Après quatre salles thématiques sur la première partie des travaux du photographe, les commissaires ont cru bon de nous exposer comme trophée, ou comme fétiche, un vieux drap usé. Il s’agit du fond de scène d’Irving Penn, accompagné d’un modèle d’appareil photo d’époque. Mesdames, messieurs, applaudissez maintenant. A peine le temps de souffler que vient la nouvelle banderille, une vidéo du photographe en train de travailler à Marrakech au Maroc, dans les années 60. Et là, comment dire, disons que tout ça a vieilli, disons que c’était une autre époque. Irving ne cherche pas à prendre de la distance ni avec les préjugés ni avec les stéréotypes qui collent aux peuples qu’il photographie. Au contraire, il en rajoute. Et s’il faut aller chercher une chèvre pour faire plus « paysan », allons chercher une chèvre, cela fera mieux sur la photo. L’écho avec certaines images des expositions universelles du début du XXème siècle en Europe résonne cruellement. Aucune bienveillance, aucune empathie dans les clichés d’Irving Penn. Comme s’il avait fait sa part du travail en les photographiant, que c’était déjà pas mal, que lui s’intéressait au moins à eux, contrairement à d’autres, et qu’on pouvait surtout lui dire merci. Quand il va montrer un modèle nu dans la salle qui suit, aucune beauté ne s’en dégage. Quand il va montrer des mégots de cigarettes ramassés par terre, le visiteur est perplexe. Et je vous passe la série sur les fleurs, en noir et blanc naturellement.

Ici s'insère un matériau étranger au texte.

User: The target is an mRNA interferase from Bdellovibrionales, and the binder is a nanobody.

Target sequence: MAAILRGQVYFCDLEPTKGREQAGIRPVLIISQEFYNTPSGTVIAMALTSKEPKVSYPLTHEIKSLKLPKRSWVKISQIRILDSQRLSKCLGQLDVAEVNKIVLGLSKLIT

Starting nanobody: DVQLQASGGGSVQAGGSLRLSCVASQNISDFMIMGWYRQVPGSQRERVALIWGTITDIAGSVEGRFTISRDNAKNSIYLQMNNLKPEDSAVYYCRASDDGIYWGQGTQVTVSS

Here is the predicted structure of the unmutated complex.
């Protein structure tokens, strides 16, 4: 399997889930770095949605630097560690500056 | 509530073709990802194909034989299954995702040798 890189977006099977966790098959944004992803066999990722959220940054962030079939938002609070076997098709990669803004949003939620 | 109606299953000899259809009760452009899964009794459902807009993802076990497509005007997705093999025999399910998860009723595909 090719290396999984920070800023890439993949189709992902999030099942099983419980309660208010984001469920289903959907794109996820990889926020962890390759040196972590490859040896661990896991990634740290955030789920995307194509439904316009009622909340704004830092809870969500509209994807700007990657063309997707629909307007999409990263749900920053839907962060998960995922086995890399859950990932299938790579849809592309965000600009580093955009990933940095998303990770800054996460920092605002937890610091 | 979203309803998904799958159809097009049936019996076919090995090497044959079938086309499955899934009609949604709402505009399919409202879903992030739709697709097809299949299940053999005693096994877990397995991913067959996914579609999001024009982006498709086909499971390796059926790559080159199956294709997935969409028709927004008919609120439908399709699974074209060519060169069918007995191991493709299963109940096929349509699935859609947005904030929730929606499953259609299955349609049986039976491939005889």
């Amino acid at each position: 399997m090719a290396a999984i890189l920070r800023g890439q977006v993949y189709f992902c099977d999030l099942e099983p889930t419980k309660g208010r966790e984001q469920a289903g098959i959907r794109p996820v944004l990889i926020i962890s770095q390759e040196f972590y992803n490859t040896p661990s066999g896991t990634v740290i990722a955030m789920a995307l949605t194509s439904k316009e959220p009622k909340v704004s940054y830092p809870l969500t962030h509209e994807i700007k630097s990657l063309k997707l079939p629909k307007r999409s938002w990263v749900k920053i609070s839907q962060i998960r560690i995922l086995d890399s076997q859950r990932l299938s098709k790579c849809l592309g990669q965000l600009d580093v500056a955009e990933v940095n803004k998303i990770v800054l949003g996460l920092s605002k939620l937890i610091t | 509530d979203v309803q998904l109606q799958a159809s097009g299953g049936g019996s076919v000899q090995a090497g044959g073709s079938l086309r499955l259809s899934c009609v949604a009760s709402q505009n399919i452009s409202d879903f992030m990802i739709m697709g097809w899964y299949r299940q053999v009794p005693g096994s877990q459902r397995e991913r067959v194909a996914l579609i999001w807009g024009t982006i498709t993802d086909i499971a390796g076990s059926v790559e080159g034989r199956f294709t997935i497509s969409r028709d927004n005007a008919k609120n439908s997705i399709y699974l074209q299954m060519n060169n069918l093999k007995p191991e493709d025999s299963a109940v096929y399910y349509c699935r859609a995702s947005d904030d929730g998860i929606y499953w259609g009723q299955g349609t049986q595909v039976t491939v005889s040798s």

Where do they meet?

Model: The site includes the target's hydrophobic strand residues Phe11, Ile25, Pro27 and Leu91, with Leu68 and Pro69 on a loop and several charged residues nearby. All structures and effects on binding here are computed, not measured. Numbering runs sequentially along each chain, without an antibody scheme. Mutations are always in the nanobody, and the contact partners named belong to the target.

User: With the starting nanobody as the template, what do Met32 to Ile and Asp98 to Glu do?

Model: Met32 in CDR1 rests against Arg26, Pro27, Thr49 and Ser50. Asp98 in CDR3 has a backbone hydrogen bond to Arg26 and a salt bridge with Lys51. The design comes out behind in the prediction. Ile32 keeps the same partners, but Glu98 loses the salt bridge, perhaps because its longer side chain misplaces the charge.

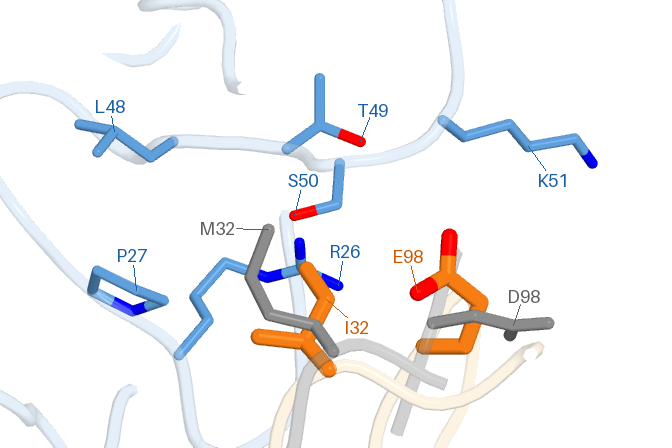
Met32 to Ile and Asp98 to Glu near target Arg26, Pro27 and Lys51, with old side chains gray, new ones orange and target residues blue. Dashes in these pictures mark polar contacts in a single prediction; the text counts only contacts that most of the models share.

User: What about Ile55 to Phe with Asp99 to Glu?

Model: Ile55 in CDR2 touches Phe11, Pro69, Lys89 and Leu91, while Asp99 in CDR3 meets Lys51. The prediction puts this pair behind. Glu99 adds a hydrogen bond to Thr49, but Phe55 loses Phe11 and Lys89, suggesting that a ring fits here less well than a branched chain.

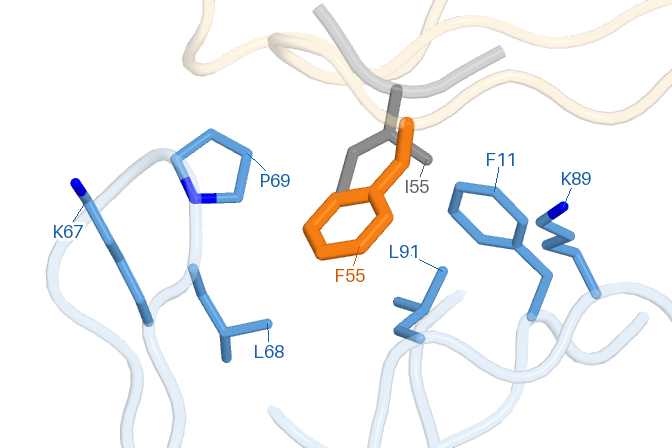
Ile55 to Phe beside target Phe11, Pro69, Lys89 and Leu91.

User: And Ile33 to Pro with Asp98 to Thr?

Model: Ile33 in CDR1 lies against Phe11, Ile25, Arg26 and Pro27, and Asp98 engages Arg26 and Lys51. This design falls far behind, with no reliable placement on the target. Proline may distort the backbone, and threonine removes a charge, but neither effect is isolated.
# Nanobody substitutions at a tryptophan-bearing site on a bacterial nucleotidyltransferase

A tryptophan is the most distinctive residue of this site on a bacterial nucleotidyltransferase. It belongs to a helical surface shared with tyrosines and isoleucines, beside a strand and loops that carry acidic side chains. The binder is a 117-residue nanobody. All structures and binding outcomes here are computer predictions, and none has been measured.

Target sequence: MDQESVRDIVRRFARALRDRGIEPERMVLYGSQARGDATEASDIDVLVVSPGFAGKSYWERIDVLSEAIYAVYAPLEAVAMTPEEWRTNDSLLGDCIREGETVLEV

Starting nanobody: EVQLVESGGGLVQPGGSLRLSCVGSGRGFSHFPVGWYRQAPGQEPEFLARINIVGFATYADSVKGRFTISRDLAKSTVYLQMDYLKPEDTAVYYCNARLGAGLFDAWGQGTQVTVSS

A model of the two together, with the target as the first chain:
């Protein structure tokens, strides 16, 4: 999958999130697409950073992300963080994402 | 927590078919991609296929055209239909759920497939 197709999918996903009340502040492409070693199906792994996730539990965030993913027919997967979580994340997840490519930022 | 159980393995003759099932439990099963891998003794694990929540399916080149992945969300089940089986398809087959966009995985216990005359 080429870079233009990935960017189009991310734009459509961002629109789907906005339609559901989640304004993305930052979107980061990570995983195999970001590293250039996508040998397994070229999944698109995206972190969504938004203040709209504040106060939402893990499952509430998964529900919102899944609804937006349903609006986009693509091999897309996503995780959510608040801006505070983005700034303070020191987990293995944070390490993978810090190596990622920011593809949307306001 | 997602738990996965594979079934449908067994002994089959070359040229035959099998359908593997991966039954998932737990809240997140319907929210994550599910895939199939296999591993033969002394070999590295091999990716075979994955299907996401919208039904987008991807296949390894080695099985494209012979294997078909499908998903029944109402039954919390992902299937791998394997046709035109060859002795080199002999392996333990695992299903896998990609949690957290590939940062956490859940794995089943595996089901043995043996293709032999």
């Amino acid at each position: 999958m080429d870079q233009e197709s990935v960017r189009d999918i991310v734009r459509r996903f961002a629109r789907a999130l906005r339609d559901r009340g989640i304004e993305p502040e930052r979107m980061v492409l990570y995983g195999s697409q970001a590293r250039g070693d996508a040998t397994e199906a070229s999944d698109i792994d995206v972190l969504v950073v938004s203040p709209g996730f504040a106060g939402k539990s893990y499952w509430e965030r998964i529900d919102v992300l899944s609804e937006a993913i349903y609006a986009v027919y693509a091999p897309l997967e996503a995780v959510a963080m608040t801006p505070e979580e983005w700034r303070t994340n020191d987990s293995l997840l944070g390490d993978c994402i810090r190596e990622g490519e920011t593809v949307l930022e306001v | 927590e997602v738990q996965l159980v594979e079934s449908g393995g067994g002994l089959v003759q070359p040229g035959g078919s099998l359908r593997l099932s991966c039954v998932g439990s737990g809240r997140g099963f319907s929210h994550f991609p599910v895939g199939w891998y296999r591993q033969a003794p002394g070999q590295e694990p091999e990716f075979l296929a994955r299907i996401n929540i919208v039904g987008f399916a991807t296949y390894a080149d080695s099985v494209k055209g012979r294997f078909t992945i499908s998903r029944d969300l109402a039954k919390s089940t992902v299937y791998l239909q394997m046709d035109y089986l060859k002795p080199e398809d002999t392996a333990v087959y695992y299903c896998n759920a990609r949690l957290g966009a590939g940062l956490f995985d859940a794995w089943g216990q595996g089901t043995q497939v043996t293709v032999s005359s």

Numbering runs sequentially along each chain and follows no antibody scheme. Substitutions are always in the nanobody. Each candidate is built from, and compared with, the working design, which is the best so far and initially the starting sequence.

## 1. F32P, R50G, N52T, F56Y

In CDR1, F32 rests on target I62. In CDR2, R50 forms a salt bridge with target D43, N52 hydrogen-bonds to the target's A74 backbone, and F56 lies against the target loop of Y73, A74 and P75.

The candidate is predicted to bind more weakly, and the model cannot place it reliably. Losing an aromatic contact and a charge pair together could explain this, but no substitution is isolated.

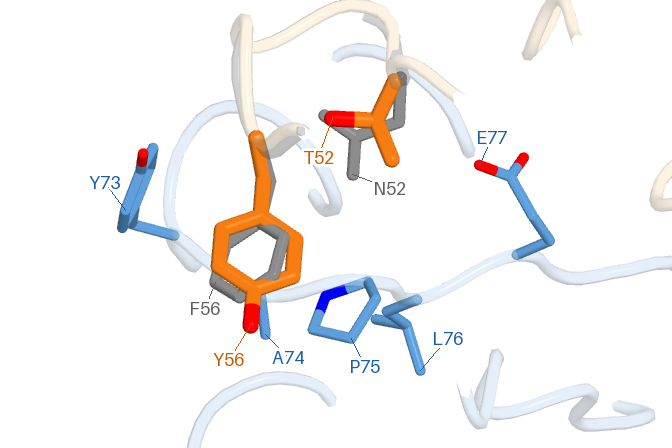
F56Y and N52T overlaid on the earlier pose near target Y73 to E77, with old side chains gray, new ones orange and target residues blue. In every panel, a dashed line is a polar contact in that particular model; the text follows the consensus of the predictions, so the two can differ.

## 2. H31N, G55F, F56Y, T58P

Un goût amer dans la bouche

J’accélère, je n’ai plus grand-chose à faire là, je suis gêné et j’ai envie que ça se termine. D’aucuns diront que je n’étais pas dedans. A la fin il me reste ce sentiment : il y a deux catégories de gens pour Irving Penn. D’abord les mannequins (qu’il épouse pour une d’entre elle) et les comédiens, artistes, réalisateurs, écrivains, enfin les gens célèbres, ou les gens riches, ou les deux, de son époque, qu’il capte avec intérêt, parfois mystère, parfois encore condescendance. Et puis les autres, ceux qui portent un intérêt ethnographique au gré de la commande des grands magazines : les petits métiers (la série vaut à la limite sur des jeux de comparaison entre parisiens, londoniens et new yorkais), les peuples d’Amérique du Sud ou d’Afrique du Nord. D’ailleurs, tant qu’il est question de commande, pourquoi rien ne nous est montré sur son travail publicitaire ? Par pudeur sans doute. Alors oui, Ok, je n’aime pas la photo et de le dire en général, c’est toujours aussi con. Mais ce n’est pas Irving Penn qui me ramènera vers elle.